**Dataset excerpts:**
........

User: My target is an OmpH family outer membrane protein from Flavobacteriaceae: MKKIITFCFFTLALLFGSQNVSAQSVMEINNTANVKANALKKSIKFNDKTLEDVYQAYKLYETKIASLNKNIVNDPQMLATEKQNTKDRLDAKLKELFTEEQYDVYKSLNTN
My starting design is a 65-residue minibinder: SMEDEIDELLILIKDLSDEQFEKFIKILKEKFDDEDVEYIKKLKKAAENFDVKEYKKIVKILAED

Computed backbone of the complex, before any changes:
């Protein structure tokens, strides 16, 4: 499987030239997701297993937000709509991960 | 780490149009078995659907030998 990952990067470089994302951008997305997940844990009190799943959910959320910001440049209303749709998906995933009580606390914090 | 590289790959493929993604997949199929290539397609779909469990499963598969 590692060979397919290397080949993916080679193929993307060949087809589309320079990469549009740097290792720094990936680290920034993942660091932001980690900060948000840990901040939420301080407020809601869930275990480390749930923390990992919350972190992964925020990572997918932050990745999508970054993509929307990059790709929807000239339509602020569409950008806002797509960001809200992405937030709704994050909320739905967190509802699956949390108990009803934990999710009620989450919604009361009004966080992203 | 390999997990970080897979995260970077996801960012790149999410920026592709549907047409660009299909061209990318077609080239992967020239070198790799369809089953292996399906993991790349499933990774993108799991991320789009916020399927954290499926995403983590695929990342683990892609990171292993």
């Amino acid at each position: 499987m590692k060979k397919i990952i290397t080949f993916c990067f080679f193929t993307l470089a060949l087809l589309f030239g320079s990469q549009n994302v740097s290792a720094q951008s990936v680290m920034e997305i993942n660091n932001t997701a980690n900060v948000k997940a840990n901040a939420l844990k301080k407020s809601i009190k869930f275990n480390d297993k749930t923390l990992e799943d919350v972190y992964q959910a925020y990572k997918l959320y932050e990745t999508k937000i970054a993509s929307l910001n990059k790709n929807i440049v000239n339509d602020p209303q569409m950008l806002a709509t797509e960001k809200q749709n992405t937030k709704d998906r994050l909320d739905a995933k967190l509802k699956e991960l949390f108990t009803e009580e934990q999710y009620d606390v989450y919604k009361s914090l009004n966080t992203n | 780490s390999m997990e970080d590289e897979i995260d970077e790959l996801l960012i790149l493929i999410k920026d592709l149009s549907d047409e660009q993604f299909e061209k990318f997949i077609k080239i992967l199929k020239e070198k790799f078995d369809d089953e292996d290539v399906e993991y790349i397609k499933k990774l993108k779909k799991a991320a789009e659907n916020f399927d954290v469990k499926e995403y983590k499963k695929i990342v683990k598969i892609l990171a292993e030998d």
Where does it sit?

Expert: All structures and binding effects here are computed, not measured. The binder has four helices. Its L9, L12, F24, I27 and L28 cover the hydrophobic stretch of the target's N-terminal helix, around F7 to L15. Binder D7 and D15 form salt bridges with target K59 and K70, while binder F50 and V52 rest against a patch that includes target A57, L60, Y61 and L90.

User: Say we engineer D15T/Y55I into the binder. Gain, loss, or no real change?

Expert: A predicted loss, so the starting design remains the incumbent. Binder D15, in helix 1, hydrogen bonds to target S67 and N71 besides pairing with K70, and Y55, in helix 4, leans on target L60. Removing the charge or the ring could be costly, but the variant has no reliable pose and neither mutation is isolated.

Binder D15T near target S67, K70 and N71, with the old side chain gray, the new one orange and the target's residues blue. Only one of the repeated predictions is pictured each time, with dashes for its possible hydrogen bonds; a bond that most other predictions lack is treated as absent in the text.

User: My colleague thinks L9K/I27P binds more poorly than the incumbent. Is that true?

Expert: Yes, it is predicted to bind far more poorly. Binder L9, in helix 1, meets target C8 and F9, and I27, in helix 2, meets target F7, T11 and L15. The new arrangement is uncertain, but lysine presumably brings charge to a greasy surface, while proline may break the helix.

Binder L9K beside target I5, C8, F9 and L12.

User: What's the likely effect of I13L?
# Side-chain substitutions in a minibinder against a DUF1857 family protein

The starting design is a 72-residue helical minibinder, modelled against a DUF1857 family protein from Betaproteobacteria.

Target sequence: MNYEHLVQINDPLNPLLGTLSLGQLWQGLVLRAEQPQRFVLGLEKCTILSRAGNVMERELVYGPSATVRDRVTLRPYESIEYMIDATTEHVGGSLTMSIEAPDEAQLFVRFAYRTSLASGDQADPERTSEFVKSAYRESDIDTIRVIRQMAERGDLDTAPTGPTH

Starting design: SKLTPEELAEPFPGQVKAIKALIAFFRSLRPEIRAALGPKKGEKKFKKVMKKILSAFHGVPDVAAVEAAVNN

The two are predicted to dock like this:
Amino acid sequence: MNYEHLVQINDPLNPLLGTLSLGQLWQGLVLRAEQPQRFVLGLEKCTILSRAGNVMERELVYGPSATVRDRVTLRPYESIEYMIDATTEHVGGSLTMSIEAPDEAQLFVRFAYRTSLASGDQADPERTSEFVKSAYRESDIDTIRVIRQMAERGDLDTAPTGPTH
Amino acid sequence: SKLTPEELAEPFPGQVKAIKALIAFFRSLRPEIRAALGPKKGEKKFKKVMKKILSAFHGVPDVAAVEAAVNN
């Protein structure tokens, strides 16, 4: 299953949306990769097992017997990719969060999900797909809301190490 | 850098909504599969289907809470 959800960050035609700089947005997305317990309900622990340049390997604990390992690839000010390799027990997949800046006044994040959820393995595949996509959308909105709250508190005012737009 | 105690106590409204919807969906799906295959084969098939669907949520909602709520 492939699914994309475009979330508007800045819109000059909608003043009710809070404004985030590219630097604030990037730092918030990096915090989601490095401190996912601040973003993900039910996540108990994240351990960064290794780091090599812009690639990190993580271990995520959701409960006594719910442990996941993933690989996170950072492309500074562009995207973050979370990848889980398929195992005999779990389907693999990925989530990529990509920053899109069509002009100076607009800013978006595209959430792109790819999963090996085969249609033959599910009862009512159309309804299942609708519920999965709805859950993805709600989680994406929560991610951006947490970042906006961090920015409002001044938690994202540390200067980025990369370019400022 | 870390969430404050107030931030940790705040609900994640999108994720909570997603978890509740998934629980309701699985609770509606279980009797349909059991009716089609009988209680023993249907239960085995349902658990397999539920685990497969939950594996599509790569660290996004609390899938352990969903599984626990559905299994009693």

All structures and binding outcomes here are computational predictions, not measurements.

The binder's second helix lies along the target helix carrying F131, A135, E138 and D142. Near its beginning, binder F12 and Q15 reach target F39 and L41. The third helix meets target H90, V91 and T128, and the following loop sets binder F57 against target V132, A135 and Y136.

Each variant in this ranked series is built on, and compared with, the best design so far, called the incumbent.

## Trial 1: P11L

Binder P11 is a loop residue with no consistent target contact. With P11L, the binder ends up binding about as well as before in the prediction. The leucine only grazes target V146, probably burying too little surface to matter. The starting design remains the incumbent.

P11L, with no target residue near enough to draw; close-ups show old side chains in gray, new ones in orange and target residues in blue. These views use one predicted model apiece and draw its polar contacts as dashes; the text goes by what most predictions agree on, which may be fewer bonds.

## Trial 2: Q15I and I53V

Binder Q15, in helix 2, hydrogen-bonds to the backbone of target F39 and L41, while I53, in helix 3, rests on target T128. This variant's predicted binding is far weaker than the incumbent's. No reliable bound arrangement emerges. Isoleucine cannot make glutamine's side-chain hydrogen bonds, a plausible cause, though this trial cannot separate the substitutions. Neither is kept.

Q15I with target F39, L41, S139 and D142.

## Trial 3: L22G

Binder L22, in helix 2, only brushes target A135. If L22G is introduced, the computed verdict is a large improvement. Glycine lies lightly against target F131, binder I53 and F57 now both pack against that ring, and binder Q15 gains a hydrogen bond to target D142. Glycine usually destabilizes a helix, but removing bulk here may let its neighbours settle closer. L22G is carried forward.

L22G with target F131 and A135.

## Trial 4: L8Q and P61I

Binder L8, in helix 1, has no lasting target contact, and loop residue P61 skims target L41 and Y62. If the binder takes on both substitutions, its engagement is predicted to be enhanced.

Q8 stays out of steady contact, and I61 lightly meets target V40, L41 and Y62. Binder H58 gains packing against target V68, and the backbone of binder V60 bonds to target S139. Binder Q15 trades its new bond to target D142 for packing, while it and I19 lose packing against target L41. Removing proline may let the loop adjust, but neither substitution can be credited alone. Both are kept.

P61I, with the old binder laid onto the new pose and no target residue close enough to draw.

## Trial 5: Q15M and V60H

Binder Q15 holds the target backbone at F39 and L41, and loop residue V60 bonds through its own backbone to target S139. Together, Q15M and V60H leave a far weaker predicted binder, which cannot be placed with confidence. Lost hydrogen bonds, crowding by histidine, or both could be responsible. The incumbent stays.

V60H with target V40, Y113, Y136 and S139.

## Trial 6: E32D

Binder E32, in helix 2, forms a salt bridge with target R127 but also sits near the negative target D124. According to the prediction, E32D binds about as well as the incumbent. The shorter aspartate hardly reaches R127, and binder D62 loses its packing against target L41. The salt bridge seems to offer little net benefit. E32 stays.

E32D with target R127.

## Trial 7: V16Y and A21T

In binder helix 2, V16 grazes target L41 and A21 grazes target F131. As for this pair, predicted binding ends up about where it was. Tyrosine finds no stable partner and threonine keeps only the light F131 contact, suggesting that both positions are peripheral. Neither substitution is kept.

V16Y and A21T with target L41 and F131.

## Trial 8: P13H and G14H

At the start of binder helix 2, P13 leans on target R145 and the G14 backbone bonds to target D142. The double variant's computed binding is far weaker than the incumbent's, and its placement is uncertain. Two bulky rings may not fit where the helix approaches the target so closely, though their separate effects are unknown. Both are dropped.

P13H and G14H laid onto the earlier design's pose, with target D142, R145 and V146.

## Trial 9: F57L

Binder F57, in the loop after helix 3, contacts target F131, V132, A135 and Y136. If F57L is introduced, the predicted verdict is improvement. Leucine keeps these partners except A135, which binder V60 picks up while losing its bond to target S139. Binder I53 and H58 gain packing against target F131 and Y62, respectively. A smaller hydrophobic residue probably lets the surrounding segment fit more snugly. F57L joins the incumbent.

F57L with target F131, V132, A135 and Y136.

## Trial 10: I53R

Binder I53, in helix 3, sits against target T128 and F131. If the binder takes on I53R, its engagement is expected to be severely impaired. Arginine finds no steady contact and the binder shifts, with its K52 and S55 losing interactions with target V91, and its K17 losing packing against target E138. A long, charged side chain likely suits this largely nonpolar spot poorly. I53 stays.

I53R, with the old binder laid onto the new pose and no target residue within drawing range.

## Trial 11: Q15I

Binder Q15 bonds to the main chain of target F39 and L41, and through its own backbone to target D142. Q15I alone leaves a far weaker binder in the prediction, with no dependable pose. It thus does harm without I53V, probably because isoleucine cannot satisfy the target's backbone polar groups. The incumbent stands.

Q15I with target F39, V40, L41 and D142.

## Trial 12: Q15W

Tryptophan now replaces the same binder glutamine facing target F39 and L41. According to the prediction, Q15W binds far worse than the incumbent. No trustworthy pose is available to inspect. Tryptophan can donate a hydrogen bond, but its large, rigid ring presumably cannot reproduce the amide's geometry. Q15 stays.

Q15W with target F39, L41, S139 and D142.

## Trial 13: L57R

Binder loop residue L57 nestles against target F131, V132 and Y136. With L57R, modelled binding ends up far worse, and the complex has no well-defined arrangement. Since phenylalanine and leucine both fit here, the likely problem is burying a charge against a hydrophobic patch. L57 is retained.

........

Please copy, exactly and with nothing else, the lines above beginning at the line that has "## Trial 6: E32D" and ending with the line that has "Binder I53, in".

**Answer for this exercise:**
## Trial 6: E32D

Binder E32, in helix 2, forms a salt bridge with target R127 but also sits near the negative target D124. According to the prediction, E32D binds about as well as the incumbent. The shorter aspartate hardly reaches R127, and binder D62 loses its packing against target L41. The salt bridge seems to offer little net benefit. E32 stays.

E32D with target R127.

## Trial 7: V16Y and A21T

In binder helix 2, V16 grazes target L41 and A21 grazes target F131. As for this pair, predicted binding ends up about where it was. Tyrosine finds no stable partner and threonine keeps only the light F131 contact, suggesting that both positions are peripheral. Neither substitution is kept.

V16Y and A21T with target L41 and F131.

## Trial 8: P13H and G14H

At the start of binder helix 2, P13 leans on target R145 and the G14 backbone bonds to target D142. The double variant's computed binding is far weaker than the incumbent's, and its placement is uncertain. Two bulky rings may not fit where the helix approaches the target so closely, though their separate effects are unknown. Both are dropped.

P13H and G14H laid onto the earlier design's pose, with target D142, R145 and V146.

## Trial 9: F57L

Binder F57, in the loop after helix 3, contacts target F131, V132, A135 and Y136. If F57L is introduced, the predicted verdict is improvement. Leucine keeps these partners except A135, which binder V60 picks up while losing its bond to target S139. Binder I53 and H58 gain packing against target F131 and Y62, respectively. A smaller hydrophobic residue probably lets the surrounding segment fit more snugly. F57L joins the incumbent.

F57L with target F131, V132, A135 and Y136.

## Trial 10: I53R

Binder I53, in helix 3, sits against target T128 and F131. If the binder takes on I53R, its engagement is expected to be severely impaired. Arginine finds no steady contact and the binder shifts, with its K52 and S55 losing interactions with target V91, and its K17 losing packing against target E138. A long, charged side chain likely suits this largely nonpolar spot poorly. I53 stays.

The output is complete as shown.